When asked about the VSA, however, Cathers stated that he was unaware of the gap in the legislation, but that it was something that should be studied further. Instead of committing to reform, the minister stated that if a transgender person was experiencing discrimination:
I would encourage them to avail themselves of the Human Rights Commission complaints process if they need to, but also, prior to that, consider that it might just require that they make someone else aware of the problem, whether it be senior managers, [the] Public Service Commission, the Yukon Employees Union or the minister responsible because, if someone is not following the intention of a policy, it may not be the view of others, but simply be through that person’s views or lack of understanding of the situation (Hansard, May 13, 2015: 6383).
The minister emphasized a personal commitment to “support full equality and respect for everyone.”
What should we make of the Yukon government’s mixed signals on this file? On the one hand, the government supported Moorcroft’s motion to affirm the rights of transgender Yukoners and the minister responsible spoke at length about his personal growth on transgender issues.
On the other, the government has adopted a position that individualizes the experiences of transgender people, placing the burden on them to educate the public, employers, and the government on now firmly established tenets of Canadian human rights law. Now we’ve learned that the government will recognize those rights, but only if transgender individuals make direct and personal appeals to the minister and public servants who are discriminating against them.
Yukon should provide its transgender community with systemic protections that place the burden on the government to uphold these rights, rather than the individual.
Affirming the human rights and dignity of transgender people in legislation is not an academic matter.
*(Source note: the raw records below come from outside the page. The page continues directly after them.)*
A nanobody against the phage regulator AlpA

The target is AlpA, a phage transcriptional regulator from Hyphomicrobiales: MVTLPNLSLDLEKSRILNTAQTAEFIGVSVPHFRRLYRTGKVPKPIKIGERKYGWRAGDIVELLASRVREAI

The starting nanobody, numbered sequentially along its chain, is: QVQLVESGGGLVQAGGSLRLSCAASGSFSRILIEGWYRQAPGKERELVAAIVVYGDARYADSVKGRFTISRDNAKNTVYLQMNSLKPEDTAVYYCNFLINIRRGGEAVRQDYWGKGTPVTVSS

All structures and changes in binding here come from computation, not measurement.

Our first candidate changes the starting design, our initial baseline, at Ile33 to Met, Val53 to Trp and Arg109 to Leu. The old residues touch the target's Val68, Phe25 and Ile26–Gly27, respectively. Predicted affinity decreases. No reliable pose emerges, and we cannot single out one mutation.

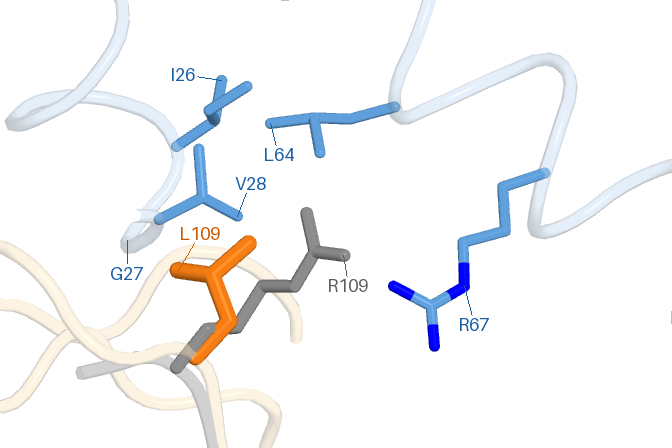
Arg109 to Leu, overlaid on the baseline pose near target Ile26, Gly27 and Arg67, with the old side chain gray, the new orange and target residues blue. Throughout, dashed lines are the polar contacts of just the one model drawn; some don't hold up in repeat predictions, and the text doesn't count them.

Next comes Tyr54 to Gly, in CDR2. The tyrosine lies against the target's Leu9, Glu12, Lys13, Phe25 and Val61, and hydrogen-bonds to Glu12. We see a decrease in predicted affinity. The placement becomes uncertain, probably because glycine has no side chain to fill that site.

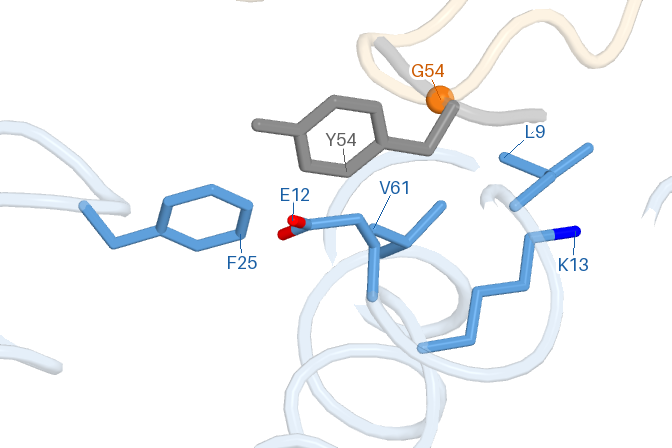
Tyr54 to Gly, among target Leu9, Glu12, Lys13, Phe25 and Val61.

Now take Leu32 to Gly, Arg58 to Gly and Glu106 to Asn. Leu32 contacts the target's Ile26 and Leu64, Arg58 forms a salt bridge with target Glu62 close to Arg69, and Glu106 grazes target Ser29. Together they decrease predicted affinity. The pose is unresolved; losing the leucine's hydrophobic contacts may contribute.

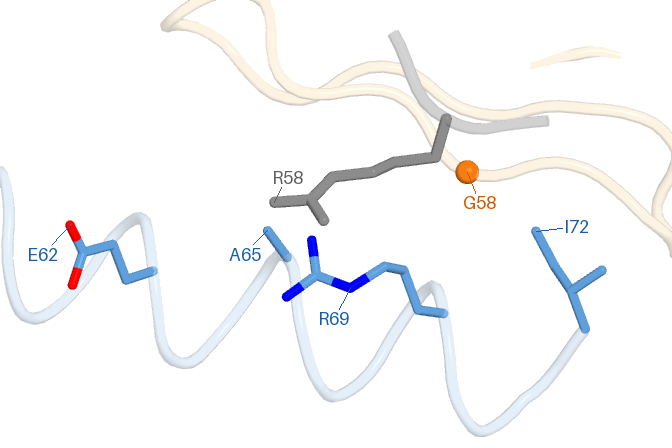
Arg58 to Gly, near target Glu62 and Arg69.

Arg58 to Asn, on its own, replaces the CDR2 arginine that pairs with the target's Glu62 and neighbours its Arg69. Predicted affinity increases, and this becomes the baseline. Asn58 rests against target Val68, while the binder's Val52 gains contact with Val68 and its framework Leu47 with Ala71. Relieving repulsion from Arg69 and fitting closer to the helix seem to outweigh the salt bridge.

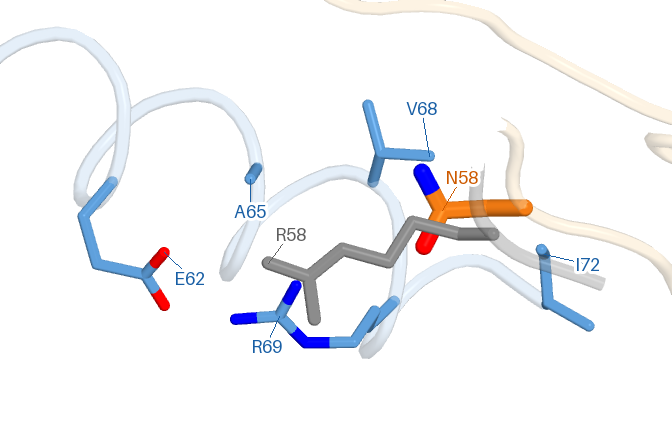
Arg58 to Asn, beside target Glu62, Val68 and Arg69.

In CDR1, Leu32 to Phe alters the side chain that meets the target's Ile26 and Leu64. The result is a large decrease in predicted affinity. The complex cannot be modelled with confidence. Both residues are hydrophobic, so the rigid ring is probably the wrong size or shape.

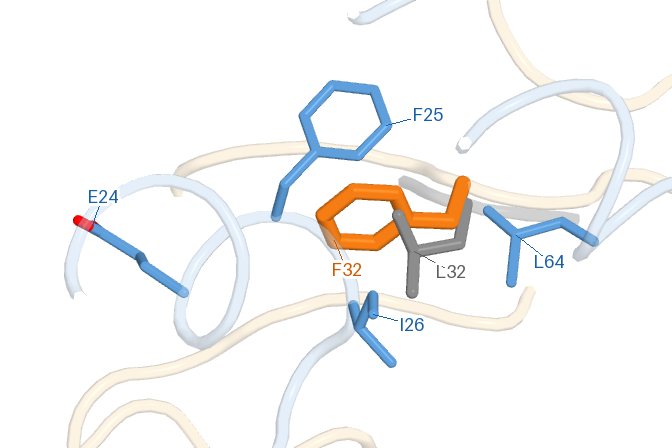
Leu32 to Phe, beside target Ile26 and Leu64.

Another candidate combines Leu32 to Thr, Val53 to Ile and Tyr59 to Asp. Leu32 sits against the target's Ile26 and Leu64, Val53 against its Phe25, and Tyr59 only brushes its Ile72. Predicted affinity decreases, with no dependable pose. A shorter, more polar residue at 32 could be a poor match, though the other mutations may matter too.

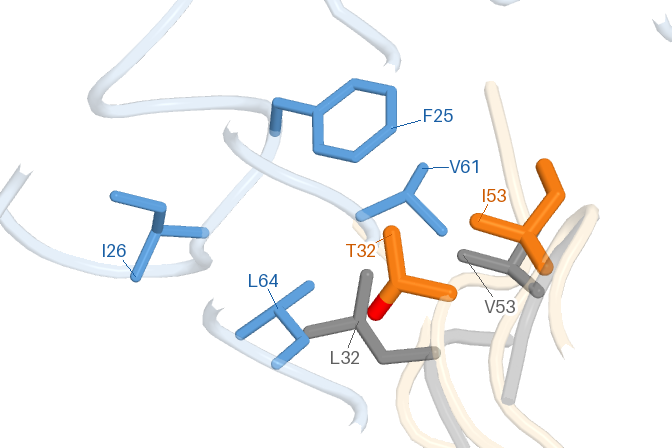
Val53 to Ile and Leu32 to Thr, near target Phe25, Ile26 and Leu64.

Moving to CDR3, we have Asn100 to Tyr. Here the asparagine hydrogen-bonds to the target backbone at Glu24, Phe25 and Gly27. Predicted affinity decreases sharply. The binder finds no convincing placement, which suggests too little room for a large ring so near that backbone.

It provides important protections and access to necessary services for one of our country’s most vulnerable groups. The Alberta Court of Queen’s Bench, for example, found that requiring surgery to obtain identification documents with the proper sex-markers violated section 15 of the Charter. It stated that:
Transgender persons encounter disadvantage, prejudice, stereotyping, and vulnerability because their felt sex is not the sex recorded at birth… The VSA birth registration system, and in particular the parts of it that relate to the issuing of birth certificates contribute to the disadvantage experienced by transgender persons by perpetuating the prejudice and stereotyping to which they are subject (paras. 58-9).
Transgender Canadians experience discrimination, violence, homelessness, and mental health issues at rates that far exceed the general population. When governments recognize this reality, as they have in Yukon, it is imperative that they act.
Simply stating that current human rights laws may protect transgender Yukoners is not enough. Placing the burden to challenge, overturn, or reform laws onto an already vulnerable group is unjust. One of the most pressing reforms the Yukon government should undertake is to update its VSA, bringing it in line with other provincial governments. Granting LaDue proper identification would be a hollow victory without comprehensive legislative reform.
Given its history of protecting the rights of LGBTQ communities in Canada, why is Yukon falling behind now?